* [Assignment]: After locating the line with "Asp59Asn and Gly67Lys" below, output it and each following line exactly, stopping after the line with "Asp59Asn with target His13, Asp14 and Ser15.". No pictures.

Records drawn from a dataset:
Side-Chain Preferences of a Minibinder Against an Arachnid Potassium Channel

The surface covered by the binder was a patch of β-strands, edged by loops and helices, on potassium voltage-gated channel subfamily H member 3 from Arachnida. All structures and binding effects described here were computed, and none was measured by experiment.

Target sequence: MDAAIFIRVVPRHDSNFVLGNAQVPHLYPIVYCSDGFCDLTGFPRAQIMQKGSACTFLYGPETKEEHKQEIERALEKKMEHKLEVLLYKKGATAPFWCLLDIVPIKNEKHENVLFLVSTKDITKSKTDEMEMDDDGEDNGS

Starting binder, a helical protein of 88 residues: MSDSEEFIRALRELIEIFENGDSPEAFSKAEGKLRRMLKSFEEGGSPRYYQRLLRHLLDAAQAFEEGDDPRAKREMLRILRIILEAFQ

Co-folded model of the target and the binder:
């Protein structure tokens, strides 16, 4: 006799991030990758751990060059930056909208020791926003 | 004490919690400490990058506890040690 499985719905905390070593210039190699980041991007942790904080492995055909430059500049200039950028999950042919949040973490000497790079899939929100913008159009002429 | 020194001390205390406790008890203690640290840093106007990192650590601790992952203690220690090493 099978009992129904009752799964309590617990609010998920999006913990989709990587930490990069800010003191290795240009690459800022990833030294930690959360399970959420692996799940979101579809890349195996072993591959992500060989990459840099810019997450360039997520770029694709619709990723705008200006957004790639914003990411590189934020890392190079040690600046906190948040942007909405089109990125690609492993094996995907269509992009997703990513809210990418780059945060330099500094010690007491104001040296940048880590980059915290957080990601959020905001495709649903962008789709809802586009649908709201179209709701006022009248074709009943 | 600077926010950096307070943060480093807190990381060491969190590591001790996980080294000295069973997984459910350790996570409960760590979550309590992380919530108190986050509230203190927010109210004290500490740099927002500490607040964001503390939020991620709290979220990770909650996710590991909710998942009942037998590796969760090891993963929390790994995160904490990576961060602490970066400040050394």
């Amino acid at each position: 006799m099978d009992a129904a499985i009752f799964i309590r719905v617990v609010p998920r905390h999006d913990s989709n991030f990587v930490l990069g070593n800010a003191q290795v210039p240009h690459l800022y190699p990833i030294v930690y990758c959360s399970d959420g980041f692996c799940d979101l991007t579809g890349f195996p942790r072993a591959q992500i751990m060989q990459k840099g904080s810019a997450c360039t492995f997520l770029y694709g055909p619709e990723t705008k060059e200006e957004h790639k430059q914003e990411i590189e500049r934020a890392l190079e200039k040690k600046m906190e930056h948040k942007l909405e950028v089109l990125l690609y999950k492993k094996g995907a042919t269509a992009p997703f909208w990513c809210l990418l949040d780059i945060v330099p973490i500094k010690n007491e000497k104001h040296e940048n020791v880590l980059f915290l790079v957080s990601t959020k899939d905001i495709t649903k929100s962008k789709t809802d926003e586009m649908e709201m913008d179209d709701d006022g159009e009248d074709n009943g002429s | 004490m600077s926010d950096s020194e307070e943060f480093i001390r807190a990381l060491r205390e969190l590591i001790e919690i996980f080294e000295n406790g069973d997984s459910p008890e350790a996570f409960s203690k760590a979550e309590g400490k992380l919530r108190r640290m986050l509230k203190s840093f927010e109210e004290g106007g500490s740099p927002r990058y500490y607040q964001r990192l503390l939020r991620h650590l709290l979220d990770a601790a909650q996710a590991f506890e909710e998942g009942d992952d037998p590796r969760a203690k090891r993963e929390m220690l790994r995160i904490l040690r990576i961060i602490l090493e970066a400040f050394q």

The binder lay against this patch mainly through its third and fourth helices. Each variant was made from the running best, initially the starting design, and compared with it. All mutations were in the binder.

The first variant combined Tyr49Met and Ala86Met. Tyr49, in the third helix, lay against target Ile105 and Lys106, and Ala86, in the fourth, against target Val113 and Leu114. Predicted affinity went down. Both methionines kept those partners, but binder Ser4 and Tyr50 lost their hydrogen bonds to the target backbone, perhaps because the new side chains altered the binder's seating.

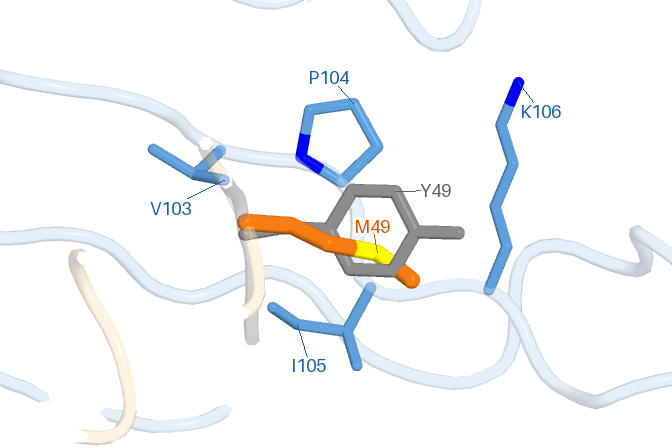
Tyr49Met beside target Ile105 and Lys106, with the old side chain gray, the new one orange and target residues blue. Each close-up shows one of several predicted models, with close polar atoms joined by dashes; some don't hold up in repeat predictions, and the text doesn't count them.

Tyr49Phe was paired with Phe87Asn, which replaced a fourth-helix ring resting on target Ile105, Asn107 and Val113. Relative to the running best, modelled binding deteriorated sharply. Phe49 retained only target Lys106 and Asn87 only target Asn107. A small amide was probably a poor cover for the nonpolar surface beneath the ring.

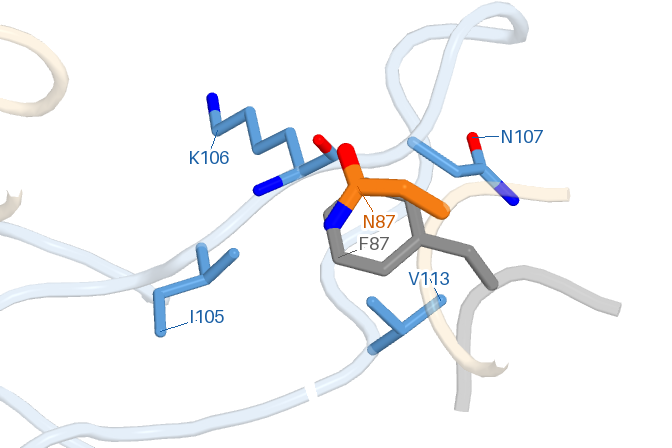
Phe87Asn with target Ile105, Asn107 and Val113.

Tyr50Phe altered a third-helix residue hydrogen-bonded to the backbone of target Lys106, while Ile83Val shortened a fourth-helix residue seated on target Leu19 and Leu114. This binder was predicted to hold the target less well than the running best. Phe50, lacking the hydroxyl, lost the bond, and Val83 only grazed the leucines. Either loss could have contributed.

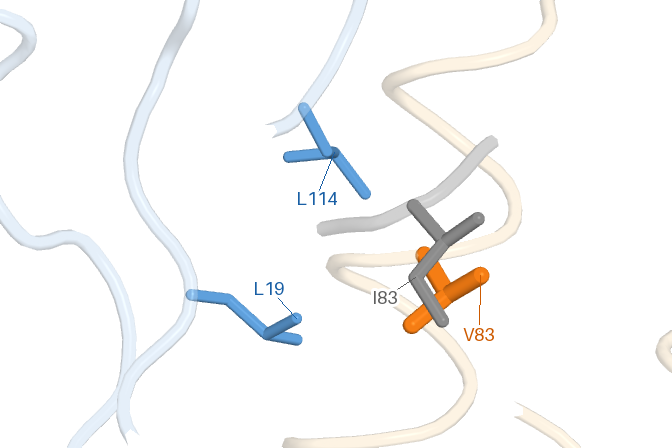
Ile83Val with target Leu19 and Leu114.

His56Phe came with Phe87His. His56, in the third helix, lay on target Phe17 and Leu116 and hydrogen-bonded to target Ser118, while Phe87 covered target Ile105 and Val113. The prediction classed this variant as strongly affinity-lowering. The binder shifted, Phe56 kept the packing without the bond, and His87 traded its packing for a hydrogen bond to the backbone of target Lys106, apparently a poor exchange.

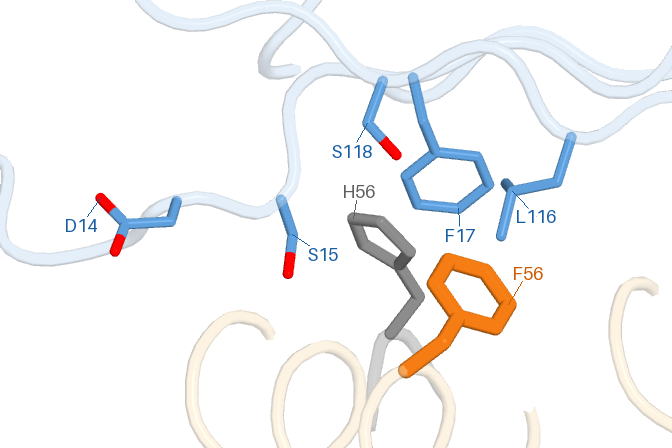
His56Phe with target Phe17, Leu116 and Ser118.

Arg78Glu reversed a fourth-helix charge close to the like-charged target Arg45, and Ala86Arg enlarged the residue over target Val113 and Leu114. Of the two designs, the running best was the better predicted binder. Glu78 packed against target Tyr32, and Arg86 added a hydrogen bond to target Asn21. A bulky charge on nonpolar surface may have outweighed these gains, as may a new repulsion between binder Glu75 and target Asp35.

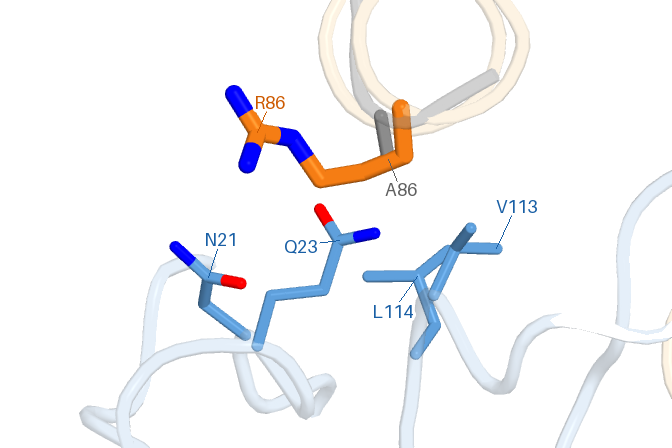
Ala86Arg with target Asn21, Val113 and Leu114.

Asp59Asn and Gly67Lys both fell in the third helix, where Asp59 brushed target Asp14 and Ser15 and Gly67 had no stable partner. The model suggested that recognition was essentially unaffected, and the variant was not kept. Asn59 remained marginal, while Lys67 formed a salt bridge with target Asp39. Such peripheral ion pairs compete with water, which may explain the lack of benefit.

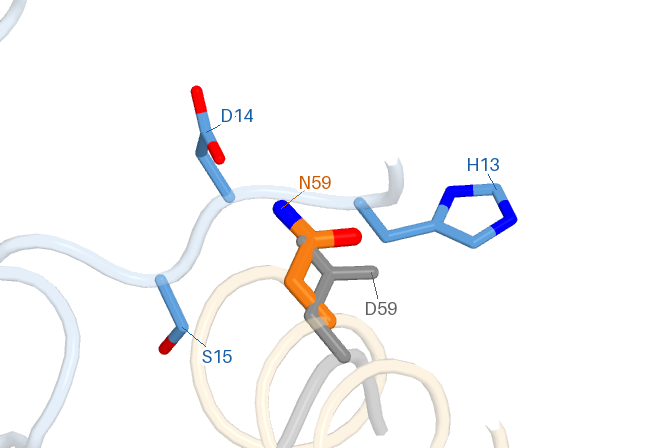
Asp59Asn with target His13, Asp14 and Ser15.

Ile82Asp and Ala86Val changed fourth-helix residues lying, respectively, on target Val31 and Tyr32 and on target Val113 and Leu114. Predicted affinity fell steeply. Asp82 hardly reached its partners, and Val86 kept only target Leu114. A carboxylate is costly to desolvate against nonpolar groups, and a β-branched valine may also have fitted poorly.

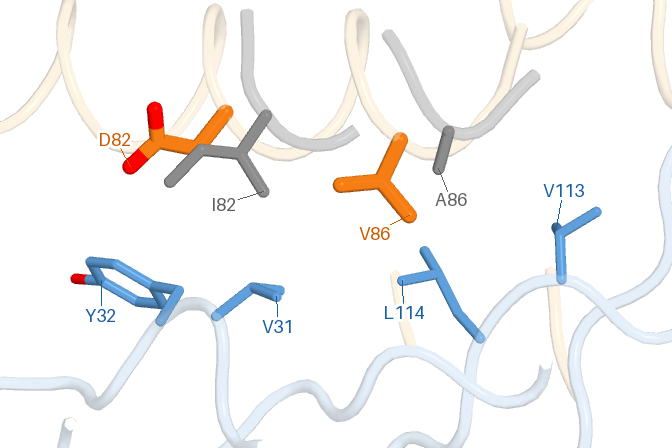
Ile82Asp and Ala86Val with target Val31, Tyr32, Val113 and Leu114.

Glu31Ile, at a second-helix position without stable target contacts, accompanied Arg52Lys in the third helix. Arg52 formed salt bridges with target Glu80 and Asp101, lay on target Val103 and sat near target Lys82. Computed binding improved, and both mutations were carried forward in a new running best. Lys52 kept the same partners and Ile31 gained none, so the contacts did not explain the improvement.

* [Response below]:
Asp59Asn and Gly67Lys both fell in the third helix, where Asp59 brushed target Asp14 and Ser15 and Gly67 had no stable partner. The model suggested that recognition was essentially unaffected, and the variant was not kept. Asn59 remained marginal, while Lys67 formed a salt bridge with target Asp39. Such peripheral ion pairs compete with water, which may explain the lack of benefit.

Asp59Asn with target His13, Asp14 and Ser15.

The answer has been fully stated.